瞥眼瞄到他衣裳微湿想来定是将伞匀给自己多点心中不免升腾起一丝暖意“徐大哥,你怎么会出现在这里的?”
不过她实在是百思不得其解,为什么徐子献会在药铺前出现,感觉每次一有事情他都会现身相助,不知是巧合还是缘分。
“你还记得我答应你的事吗,每天保证有一顿让你们有饱饭吃,我去了酒楼发现你不在便问了店小二,才知你有事情在身,一路寻过来...”
突然脚下停止了步伐,低头看着她,林月寒看他不走了便抬头谁知竟撞进了那一汪碧潭中,这一刻风静了,月明了,黑暗也不再喧嚣了,耳畔唯有心跳声。
四目相对良久直到更夫打更经过,这才收回目光,林月寒努力让自己的心恢复平静,而徐子献遥望着天际突然问了句“月寒,你说人为什么会害怕呢?”
正在深呼吸的月寒听到这个问题一口气差点没顺上来,这对她来说是不是有点深奥了?“嗯…大概是因为有想要保护的东西害怕失去吧?”

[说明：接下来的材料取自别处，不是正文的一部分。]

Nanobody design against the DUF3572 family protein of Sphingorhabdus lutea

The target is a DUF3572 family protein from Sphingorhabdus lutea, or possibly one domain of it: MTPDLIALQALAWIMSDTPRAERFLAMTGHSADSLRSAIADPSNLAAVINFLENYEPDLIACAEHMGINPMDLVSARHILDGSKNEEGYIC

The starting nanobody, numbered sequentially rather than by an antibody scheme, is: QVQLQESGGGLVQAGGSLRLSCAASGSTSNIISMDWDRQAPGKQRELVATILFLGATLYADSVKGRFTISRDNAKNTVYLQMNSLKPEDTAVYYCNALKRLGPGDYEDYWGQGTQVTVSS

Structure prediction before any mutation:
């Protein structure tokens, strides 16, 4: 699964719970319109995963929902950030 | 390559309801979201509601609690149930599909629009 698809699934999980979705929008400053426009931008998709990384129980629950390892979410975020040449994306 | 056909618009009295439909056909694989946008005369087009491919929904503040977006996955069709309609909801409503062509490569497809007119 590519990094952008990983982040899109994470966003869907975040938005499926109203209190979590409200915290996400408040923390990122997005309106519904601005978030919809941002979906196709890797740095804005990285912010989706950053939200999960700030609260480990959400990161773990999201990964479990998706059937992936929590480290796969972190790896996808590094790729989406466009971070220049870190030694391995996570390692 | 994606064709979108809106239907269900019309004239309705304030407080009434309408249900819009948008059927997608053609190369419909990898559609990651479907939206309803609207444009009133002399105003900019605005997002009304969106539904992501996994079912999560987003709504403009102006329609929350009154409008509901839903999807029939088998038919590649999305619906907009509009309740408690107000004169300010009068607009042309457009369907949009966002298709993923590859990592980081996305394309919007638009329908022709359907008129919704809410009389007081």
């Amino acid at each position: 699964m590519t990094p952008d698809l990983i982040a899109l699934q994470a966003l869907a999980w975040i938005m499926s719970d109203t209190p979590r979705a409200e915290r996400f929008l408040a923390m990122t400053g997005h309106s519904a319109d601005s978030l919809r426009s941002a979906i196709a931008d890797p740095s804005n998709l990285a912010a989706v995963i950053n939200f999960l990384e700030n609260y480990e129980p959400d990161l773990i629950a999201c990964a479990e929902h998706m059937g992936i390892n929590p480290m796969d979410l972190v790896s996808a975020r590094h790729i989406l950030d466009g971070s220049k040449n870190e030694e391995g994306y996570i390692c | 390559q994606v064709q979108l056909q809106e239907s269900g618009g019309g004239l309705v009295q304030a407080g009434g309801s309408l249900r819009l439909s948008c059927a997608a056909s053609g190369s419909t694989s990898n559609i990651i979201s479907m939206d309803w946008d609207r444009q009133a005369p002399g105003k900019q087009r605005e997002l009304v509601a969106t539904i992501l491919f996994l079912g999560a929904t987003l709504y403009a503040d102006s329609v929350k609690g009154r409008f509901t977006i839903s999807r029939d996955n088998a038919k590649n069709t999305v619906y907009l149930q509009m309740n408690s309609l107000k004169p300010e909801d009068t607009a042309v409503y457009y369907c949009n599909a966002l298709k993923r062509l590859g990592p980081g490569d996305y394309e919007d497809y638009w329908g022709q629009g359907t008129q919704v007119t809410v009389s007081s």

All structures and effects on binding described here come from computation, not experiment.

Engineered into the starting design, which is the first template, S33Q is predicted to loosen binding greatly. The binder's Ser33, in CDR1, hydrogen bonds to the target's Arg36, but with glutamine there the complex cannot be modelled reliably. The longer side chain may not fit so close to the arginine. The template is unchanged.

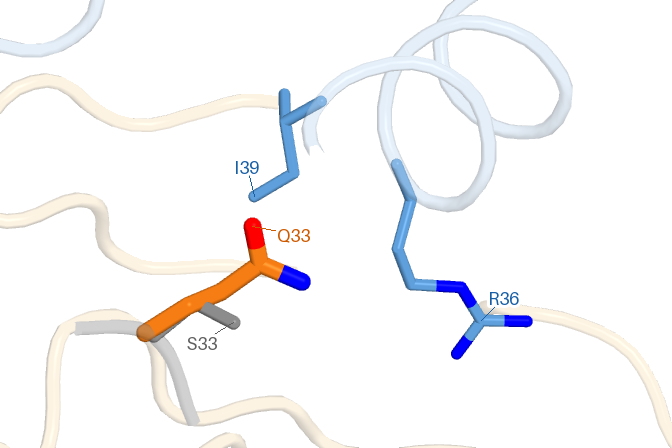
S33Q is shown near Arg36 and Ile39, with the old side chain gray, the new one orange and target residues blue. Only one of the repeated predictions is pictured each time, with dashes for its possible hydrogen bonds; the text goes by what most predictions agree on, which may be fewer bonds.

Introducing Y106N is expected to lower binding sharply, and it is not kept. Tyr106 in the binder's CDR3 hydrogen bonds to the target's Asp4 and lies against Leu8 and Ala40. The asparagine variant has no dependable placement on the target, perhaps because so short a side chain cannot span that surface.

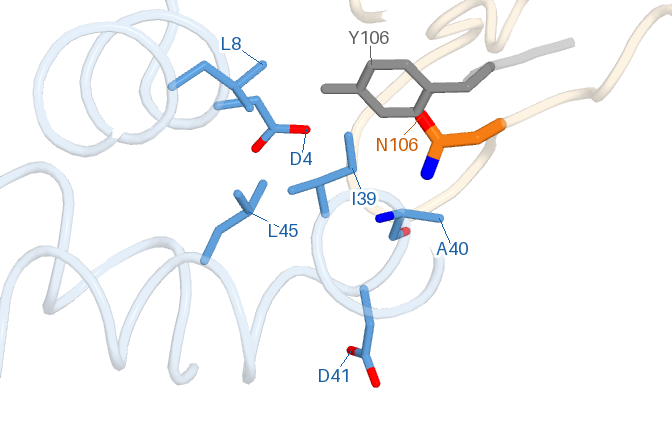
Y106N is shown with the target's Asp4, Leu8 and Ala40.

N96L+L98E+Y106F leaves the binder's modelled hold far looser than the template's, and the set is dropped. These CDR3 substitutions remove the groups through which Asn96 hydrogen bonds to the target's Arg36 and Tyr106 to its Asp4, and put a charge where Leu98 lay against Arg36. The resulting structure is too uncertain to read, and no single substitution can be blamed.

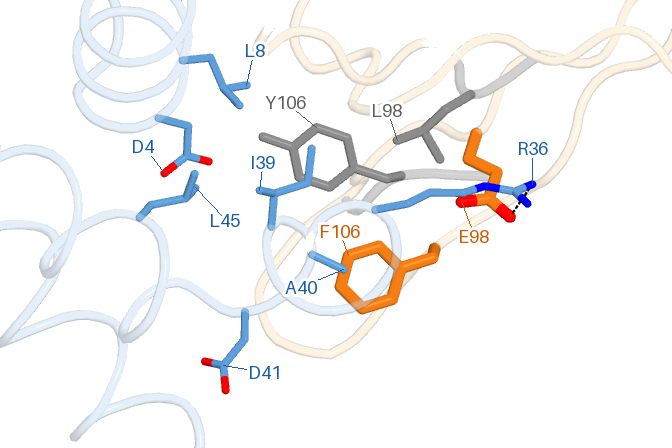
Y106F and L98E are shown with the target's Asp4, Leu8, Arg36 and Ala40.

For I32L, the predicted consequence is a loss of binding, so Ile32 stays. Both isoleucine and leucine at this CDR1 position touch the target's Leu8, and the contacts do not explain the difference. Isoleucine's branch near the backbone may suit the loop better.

她承认这是她能想出来最靠谱的答案了,是的呀,就像她不想安巷里的妇孺出事一样,如果哪天她们出事了,她应该会很伤心。
有想要保护的东西?徐子献在心里不停的思索着,是了,人就是因为有拼了命也要守护的东西所以才会害怕,害怕失去希望,害怕失去一生的信仰,而他想要守护只是爹的清誉。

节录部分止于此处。